▸ **ENTRIES SUPPLIED**
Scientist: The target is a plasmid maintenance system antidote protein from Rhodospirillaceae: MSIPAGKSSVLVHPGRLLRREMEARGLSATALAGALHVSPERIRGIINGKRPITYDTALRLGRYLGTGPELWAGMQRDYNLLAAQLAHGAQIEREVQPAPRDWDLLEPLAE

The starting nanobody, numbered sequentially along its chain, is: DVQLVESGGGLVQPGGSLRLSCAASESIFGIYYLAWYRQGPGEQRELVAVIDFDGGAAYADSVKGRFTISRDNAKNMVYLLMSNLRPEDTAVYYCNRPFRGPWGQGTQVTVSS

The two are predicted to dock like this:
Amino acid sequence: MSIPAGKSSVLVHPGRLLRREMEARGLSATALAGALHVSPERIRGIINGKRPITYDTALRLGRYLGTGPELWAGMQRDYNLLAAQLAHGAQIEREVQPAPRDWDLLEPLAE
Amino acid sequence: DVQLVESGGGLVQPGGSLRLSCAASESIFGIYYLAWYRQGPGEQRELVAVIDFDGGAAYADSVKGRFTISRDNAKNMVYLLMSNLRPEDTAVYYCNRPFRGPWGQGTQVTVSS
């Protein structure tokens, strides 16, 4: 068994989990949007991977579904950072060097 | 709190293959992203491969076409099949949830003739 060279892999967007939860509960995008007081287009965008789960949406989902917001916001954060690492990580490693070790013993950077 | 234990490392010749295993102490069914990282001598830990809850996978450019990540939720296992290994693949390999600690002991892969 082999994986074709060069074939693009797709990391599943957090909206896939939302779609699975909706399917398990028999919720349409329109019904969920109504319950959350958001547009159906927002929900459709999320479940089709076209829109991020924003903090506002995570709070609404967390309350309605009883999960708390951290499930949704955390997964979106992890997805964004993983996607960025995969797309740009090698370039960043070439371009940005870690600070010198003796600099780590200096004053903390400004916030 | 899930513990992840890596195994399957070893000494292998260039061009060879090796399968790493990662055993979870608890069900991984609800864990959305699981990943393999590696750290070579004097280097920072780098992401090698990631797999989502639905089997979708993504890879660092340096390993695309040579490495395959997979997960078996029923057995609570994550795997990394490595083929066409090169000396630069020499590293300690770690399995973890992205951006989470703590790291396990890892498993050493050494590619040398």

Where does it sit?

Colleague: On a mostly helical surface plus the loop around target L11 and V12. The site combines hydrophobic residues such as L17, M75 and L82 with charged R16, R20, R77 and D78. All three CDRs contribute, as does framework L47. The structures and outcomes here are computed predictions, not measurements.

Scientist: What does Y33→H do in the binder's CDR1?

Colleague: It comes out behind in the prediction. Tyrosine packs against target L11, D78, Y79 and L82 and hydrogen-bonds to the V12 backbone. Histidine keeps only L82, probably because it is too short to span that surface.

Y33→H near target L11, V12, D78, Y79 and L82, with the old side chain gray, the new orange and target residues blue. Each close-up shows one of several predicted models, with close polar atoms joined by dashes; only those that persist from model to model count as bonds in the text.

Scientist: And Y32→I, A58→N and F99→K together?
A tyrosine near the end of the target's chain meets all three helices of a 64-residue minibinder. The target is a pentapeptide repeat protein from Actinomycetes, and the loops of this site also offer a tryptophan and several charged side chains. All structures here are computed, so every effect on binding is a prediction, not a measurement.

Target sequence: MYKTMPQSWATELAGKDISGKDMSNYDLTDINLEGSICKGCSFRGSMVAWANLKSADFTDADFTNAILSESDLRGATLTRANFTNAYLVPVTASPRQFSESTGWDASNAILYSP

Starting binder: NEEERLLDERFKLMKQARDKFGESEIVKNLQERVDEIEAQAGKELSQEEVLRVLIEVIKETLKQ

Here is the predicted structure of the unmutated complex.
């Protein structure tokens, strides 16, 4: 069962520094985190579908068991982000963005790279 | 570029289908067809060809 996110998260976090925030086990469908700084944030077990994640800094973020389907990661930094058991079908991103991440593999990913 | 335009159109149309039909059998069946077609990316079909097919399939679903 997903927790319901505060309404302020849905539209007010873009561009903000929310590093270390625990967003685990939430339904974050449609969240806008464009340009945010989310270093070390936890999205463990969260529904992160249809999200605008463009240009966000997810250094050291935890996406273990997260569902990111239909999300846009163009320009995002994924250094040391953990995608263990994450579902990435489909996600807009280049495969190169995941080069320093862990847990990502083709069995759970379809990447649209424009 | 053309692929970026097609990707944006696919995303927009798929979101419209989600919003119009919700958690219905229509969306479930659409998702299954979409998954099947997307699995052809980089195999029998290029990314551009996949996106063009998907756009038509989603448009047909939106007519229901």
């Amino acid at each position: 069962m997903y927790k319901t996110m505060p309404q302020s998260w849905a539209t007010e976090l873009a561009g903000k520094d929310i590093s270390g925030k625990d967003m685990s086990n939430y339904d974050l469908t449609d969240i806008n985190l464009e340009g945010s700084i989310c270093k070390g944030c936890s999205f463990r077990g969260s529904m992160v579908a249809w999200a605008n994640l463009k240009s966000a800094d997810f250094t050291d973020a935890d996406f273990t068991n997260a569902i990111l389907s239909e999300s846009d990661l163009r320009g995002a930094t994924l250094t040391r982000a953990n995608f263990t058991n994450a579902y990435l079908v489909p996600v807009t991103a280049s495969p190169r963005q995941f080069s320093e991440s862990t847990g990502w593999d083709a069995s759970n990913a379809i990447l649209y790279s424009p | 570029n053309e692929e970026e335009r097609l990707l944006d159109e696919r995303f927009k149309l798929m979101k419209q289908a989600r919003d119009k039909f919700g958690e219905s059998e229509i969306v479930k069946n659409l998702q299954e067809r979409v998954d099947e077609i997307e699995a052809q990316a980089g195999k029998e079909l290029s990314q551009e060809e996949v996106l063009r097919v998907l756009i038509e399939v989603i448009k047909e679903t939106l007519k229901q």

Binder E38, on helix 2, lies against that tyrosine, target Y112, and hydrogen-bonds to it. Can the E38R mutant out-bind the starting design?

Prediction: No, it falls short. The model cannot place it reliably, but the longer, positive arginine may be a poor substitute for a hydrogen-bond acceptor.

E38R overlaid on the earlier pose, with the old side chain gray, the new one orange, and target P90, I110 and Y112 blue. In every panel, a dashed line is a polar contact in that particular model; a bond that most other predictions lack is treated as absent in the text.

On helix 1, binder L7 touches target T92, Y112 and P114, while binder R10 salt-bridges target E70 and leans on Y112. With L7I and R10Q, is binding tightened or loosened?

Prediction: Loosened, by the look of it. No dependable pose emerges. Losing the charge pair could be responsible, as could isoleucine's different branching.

▸ **EXERCISE INSTRUCTIONS**
Output the material again, line for line.

▸ **RESULT OF THIS TASK**
Scientist: The target is a plasmid maintenance system antidote protein from Rhodospirillaceae: MSIPAGKSSVLVHPGRLLRREMEARGLSATALAGALHVSPERIRGIINGKRPITYDTALRLGRYLGTGPELWAGMQRDYNLLAAQLAHGAQIEREVQPAPRDWDLLEPLAE

The starting nanobody, numbered sequentially along its chain, is: DVQLVESGGGLVQPGGSLRLSCAASESIFGIYYLAWYRQGPGEQRELVAVIDFDGGAAYADSVKGRFTISRDNAKNMVYLLMSNLRPEDTAVYYCNRPFRGPWGQGTQVTVSS

The two are predicted to dock like this:
Amino acid sequence: MSIPAGKSSVLVHPGRLLRREMEARGLSATALAGALHVSPERIRGIINGKRPITYDTALRLGRYLGTGPELWAGMQRDYNLLAAQLAHGAQIEREVQPAPRDWDLLEPLAE
Amino acid sequence: DVQLVESGGGLVQPGGSLRLSCAASESIFGIYYLAWYRQGPGEQRELVAVIDFDGGAAYADSVKGRFTISRDNAKNMVYLLMSNLRPEDTAVYYCNRPFRGPWGQGTQVTVSS
């Protein structure tokens, strides 16, 4: 068994989990949007991977579904950072060097 | 709190293959992203491969076409099949949830003739 060279892999967007939860509960995008007081287009965008789960949406989902917001916001954060690492990580490693070790013993950077 | 234990490392010749295993102490069914990282001598830990809850996978450019990540939720296992290994693949390999600690002991892969 082999994986074709060069074939693009797709990391599943957090909206896939939302779609699975909706399917398990028999919720349409329109019904969920109504319950959350958001547009159906927002929900459709999320479940089709076209829109991020924003903090506002995570709070609404967390309350309605009883999960708390951290499930949704955390997964979106992890997805964004993983996607960025995969797309740009090698370039960043070439371009940005870690600070010198003796600099780590200096004053903390400004916030 | 899930513990992840890596195994399957070893000494292998260039061009060879090796399968790493990662055993979870608890069900991984609800864990959305699981990943393999590696750290070579004097280097920072780098992401090698990631797999989502639905089997979708993504890879660092340096390993695309040579490495395959997979997960078996029923057995609570994550795997990394490595083929066409090169000396630069020499590293300690770690399995973890992205951006989470703590790291396990890892498993050493050494590619040398």

Where does it sit?

Colleague: On a mostly helical surface plus the loop around target L11 and V12. The site combines hydrophobic residues such as L17, M75 and L82 with charged R16, R20, R77 and D78. All three CDRs contribute, as does framework L47. The structures and outcomes here are computed predictions, not measurements.

Scientist: What does Y33→H do in the binder's CDR1?

Colleague: It comes out behind in the prediction. Tyrosine packs against target L11, D78, Y79 and L82 and hydrogen-bonds to the V12 backbone. Histidine keeps only L82, probably because it is too short to span that surface.

Y33→H near target L11, V12, D78, Y79 and L82, with the old side chain gray, the new orange and target residues blue. Each close-up shows one of several predicted models, with close polar atoms joined by dashes; only those that persist from model to model count as bonds in the text.

Scientist: And Y32→I, A58→N and F99→K together?
A tyrosine near the end of the target's chain meets all three helices of a 64-residue minibinder. The target is a pentapeptide repeat protein from Actinomycetes, and the loops of this site also offer a tryptophan and several charged side chains. All structures here are computed, so every effect on binding is a prediction, not a measurement.

Target sequence: MYKTMPQSWATELAGKDISGKDMSNYDLTDINLEGSICKGCSFRGSMVAWANLKSADFTDADFTNAILSESDLRGATLTRANFTNAYLVPVTASPRQFSESTGWDASNAILYSP

Starting binder: NEEERLLDERFKLMKQARDKFGESEIVKNLQERVDEIEAQAGKELSQEEVLRVLIEVIKETLKQ

Here is the predicted structure of the unmutated complex.
């Protein structure tokens, strides 16, 4: 069962520094985190579908068991982000963005790279 | 570029289908067809060809 996110998260976090925030086990469908700084944030077990994640800094973020389907990661930094058991079908991103991440593999990913 | 335009159109149309039909059998069946077609990316079909097919399939679903 997903927790319901505060309404302020849905539209007010873009561009903000929310590093270390625990967003685990939430339904974050449609969240806008464009340009945010989310270093070390936890999205463990969260529904992160249809999200605008463009240009966000997810250094050291935890996406273990997260569902990111239909999300846009163009320009995002994924250094040391953990995608263990994450579902990435489909996600807009280049495969190169995941080069320093862990847990990502083709069995759970379809990447649209424009 | 053309692929970026097609990707944006696919995303927009798929979101419209989600919003119009919700958690219905229509969306479930659409998702299954979409998954099947997307699995052809980089195999029998290029990314551009996949996106063009998907756009038509989603448009047909939106007519229901």
């Amino acid at each position: 069962m997903y927790k319901t996110m505060p309404q302020s998260w849905a539209t007010e976090l873009a561009g903000k520094d929310i590093s270390g925030k625990d967003m685990s086990n939430y339904d974050l469908t449609d969240i806008n985190l464009e340009g945010s700084i989310c270093k070390g944030c936890s999205f463990r077990g969260s529904m992160v579908a249809w999200a605008n994640l463009k240009s966000a800094d997810f250094t050291d973020a935890d996406f273990t068991n997260a569902i990111l389907s239909e999300s846009d990661l163009r320009g995002a930094t994924l250094t040391r982000a953990n995608f263990t058991n994450a579902y990435l079908v489909p996600v807009t991103a280049s495969p190169r963005q995941f080069s320093e991440s862990t847990g990502w593999d083709a069995s759970n990913a379809i990447l649209y790279s424009p | 570029n053309e692929e970026e335009r097609l990707l944006d159109e696919r995303f927009k149309l798929m979101k419209q289908a989600r919003d119009k039909f919700g958690e219905s059998e229509i969306v479930k069946n659409l998702q299954e067809r979409v998954d099947e077609i997307e699995a052809q990316a980089g195999k029998e079909l290029s990314q551009e060809e996949v996106l063009r097919v998907l756009i038509e399939v989603i448009k047909e679903t939106l007519k229901q």

Binder E38, on helix 2, lies against that tyrosine, target Y112, and hydrogen-bonds to it. Can the E38R mutant out-bind the starting design?

Prediction: No, it falls short. The model cannot place it reliably, but the longer, positive arginine may be a poor substitute for a hydrogen-bond acceptor.

E38R overlaid on the earlier pose, with the old side chain gray, the new one orange, and target P90, I110 and Y112 blue. In every panel, a dashed line is a polar contact in that particular model; a bond that most other predictions lack is treated as absent in the text.

On helix 1, binder L7 touches target T92, Y112 and P114, while binder R10 salt-bridges target E70 and leans on Y112. With L7I and R10Q, is binding tightened or loosened?

Prediction: Loosened, by the look of it. No dependable pose emerges. Losing the charge pair could be responsible, as could isoleucine's different branching.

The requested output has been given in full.